Segment Open

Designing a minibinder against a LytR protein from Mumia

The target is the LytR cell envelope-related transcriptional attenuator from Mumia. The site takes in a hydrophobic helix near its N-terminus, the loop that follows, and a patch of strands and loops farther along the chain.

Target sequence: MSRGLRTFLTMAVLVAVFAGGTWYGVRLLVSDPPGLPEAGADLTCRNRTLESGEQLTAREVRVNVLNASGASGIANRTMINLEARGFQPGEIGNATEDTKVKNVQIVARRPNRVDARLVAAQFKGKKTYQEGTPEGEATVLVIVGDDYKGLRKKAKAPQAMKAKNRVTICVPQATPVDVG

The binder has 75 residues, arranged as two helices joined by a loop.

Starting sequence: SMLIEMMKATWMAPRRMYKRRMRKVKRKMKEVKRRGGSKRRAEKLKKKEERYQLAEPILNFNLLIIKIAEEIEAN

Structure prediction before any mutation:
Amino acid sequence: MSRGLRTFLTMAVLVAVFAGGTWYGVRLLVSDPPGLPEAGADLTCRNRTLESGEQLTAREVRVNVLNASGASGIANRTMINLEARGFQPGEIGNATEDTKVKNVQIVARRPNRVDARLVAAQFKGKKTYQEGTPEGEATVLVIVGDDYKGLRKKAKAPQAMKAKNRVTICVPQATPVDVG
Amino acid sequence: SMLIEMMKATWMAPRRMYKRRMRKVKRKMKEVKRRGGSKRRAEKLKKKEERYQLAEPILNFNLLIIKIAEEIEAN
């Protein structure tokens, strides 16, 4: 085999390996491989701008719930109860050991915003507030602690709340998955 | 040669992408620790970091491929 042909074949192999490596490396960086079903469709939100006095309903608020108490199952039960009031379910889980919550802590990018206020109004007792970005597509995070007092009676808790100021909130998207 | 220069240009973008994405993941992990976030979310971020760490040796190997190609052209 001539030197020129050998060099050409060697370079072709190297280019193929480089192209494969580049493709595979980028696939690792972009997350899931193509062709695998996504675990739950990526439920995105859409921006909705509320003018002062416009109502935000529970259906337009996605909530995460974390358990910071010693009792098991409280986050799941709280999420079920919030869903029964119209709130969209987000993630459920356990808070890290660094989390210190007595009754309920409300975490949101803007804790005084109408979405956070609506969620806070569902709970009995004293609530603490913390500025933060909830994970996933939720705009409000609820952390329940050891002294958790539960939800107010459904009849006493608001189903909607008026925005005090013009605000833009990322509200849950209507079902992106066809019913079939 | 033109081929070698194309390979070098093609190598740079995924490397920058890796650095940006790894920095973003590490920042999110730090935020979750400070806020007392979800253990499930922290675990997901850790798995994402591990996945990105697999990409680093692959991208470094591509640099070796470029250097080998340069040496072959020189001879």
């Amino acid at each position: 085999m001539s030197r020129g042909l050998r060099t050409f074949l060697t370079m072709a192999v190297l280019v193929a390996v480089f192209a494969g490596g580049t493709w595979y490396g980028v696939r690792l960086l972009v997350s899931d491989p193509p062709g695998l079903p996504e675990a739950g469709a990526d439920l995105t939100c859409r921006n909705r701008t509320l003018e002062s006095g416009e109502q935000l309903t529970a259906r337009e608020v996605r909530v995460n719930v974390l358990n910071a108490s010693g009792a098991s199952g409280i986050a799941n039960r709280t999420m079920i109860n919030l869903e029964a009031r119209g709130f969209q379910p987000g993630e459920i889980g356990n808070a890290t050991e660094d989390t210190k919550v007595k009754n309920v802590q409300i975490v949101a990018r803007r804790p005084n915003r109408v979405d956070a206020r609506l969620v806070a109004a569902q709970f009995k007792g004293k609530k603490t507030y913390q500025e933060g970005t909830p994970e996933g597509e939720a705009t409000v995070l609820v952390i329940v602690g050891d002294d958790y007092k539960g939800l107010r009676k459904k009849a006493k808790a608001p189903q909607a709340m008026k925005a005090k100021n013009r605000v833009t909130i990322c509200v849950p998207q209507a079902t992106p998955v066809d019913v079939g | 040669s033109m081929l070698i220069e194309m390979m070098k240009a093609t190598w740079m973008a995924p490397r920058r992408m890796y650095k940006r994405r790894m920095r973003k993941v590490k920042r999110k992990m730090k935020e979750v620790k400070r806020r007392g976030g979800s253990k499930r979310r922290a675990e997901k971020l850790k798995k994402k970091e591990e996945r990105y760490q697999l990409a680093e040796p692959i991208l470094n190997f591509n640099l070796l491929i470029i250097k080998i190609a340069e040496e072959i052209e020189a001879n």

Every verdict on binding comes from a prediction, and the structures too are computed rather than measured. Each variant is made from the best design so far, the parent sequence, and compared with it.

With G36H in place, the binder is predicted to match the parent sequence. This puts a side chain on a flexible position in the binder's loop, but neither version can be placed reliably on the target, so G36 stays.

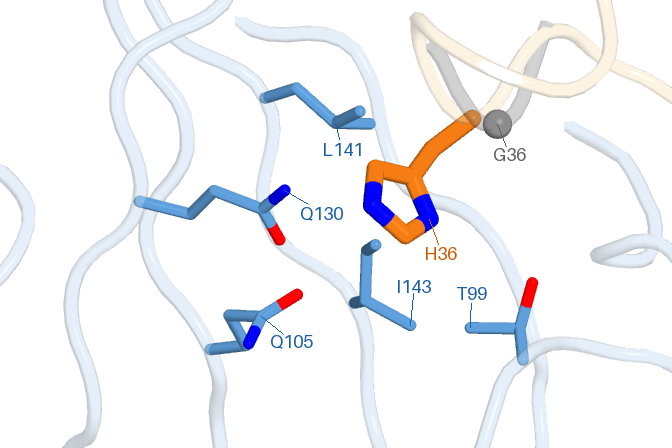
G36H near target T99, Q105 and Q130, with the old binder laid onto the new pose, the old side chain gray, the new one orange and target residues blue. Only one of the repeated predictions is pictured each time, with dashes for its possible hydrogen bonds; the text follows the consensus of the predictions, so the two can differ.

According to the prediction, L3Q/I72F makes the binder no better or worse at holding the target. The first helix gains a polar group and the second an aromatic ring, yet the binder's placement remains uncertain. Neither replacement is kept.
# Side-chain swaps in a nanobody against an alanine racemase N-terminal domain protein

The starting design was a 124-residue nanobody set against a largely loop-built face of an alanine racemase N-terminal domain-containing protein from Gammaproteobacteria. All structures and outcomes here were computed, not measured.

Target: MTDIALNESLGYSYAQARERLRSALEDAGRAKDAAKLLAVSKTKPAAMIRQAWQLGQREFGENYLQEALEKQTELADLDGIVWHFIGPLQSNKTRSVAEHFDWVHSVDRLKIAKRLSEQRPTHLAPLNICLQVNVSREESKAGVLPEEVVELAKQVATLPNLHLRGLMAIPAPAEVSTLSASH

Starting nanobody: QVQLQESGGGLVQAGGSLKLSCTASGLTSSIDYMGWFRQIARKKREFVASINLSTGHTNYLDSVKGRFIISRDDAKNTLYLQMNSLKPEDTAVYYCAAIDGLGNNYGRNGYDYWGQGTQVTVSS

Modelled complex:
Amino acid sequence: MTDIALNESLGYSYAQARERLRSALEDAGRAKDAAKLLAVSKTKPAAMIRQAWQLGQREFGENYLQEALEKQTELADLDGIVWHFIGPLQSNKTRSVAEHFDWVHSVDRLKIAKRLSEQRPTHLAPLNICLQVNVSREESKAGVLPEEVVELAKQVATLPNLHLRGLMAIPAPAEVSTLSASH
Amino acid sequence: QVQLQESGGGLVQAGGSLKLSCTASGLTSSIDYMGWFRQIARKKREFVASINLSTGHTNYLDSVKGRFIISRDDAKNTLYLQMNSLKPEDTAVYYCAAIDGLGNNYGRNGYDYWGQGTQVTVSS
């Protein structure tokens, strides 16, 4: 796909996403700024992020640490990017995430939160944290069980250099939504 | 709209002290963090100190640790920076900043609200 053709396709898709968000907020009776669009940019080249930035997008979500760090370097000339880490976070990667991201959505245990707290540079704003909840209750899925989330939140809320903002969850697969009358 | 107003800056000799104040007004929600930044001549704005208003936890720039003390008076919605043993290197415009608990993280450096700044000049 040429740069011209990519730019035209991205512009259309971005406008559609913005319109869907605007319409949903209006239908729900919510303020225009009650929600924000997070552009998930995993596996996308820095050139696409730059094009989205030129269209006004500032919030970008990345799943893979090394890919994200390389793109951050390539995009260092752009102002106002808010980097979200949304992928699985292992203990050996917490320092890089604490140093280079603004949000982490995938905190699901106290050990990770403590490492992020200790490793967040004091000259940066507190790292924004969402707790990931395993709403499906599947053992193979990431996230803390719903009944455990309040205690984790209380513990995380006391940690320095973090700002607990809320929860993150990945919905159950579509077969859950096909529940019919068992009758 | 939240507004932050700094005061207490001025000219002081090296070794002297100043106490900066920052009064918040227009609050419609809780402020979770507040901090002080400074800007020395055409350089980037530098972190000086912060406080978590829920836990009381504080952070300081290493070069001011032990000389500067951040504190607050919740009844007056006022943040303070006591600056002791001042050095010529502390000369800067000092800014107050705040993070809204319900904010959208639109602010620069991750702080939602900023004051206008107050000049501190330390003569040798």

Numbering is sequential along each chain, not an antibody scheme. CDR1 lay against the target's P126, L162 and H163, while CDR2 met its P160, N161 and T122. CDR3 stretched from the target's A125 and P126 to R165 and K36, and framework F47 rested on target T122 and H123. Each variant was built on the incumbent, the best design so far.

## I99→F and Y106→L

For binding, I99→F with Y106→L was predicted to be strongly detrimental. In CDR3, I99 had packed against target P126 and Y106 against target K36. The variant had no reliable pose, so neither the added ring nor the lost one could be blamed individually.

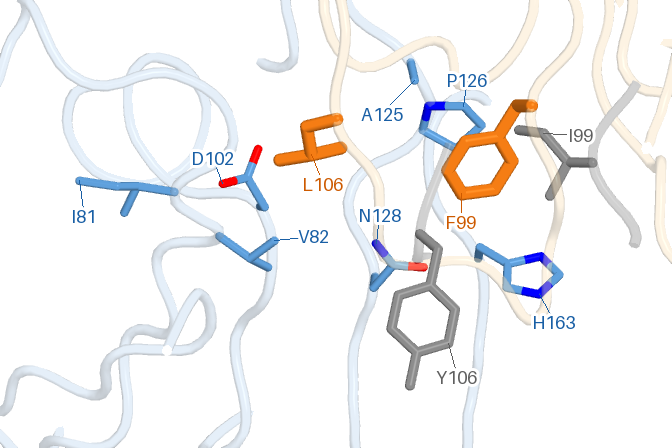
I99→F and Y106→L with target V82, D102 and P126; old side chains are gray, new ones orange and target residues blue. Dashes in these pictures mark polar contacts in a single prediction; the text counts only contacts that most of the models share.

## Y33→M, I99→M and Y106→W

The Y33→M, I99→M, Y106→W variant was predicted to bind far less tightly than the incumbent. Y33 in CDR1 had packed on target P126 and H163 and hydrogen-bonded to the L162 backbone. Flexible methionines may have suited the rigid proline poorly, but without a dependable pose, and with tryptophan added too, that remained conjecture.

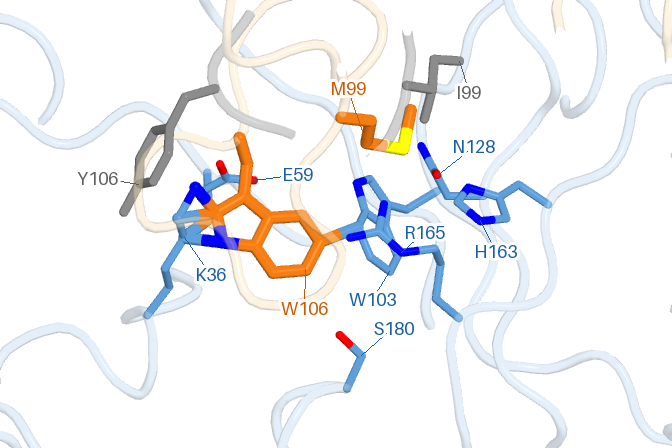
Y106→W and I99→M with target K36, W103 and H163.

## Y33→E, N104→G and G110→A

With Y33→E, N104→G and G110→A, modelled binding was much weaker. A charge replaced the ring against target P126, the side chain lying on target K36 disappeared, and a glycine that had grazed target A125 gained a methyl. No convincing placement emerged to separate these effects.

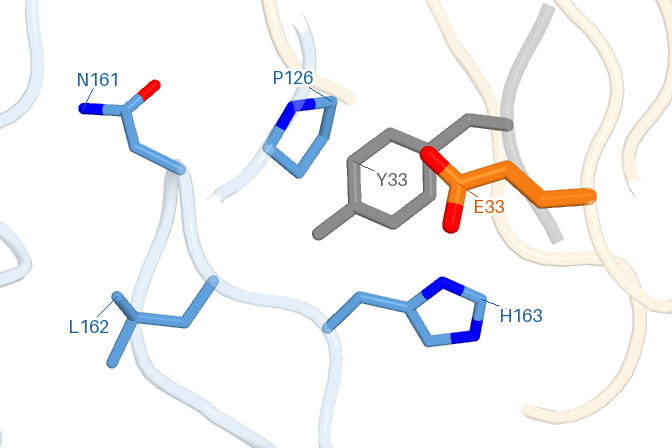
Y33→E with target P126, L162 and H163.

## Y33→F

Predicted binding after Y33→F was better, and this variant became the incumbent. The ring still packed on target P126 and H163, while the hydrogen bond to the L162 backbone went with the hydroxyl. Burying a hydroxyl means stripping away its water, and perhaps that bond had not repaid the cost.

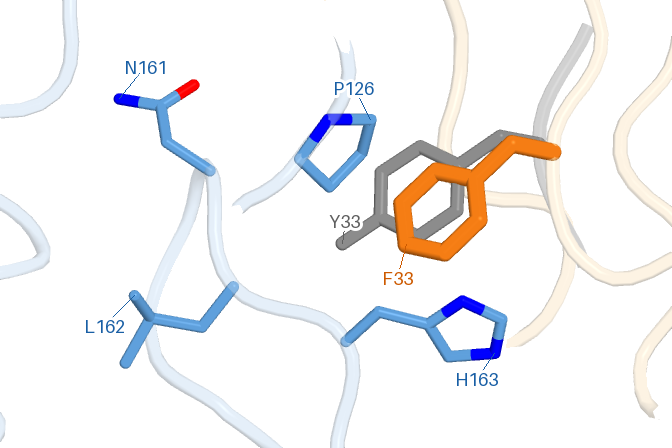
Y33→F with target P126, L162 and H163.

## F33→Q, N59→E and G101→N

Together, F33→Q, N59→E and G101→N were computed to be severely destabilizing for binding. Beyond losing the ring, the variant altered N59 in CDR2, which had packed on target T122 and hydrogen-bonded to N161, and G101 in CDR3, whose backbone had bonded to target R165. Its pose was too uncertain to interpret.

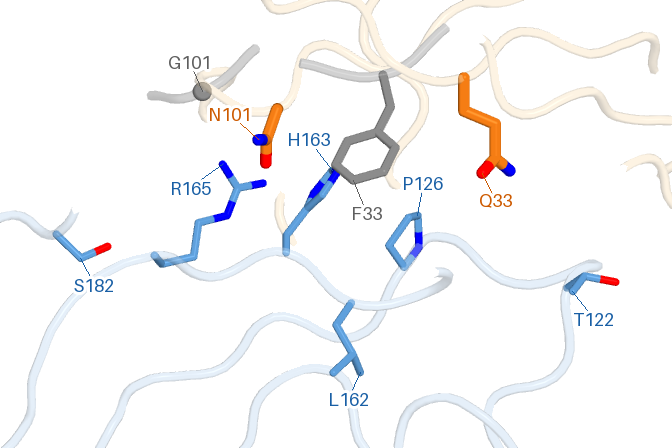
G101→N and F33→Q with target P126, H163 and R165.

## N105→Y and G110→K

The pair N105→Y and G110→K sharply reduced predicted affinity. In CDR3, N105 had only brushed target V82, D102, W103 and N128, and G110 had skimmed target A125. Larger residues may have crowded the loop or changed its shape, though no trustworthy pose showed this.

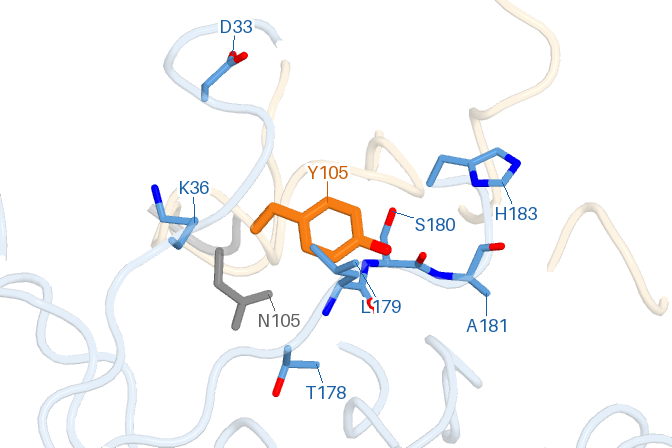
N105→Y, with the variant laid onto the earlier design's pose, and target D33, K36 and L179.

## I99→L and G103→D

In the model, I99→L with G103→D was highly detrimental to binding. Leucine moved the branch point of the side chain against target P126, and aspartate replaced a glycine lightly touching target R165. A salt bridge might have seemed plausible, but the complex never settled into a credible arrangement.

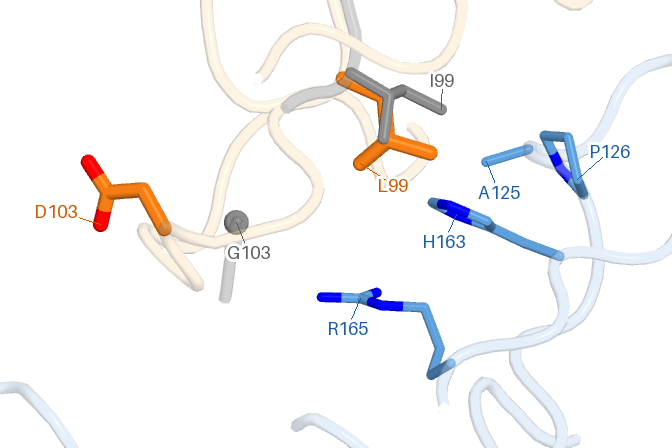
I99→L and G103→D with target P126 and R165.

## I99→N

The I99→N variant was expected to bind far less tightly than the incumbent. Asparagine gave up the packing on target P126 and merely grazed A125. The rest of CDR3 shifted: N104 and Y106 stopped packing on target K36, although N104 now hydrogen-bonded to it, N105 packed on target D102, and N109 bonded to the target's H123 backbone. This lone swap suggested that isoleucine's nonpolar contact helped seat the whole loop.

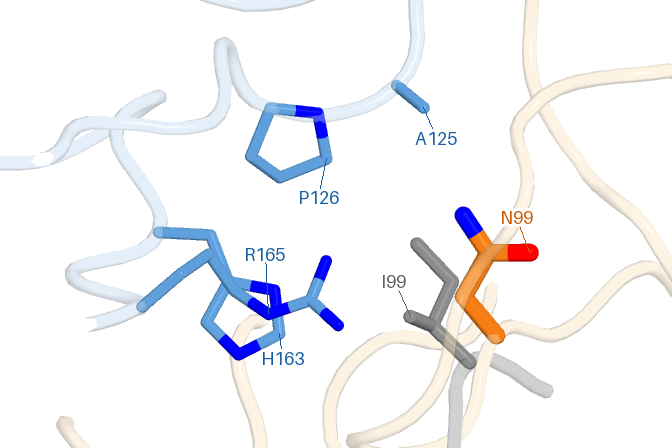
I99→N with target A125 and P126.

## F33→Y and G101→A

Segment Closed

*Exercise brief*
Start with the first line. Please copy exactly each line of the listing through the one with "The target is", including it.

*Task output*
Designing a minibinder against a LytR protein from Mumia

The target is the LytR cell envelope-related transcriptional attenuator from Mumia. The site takes in a hydrophobic helix near its N-terminus, the loop that follows, and a patch of strands and loops farther along the chain.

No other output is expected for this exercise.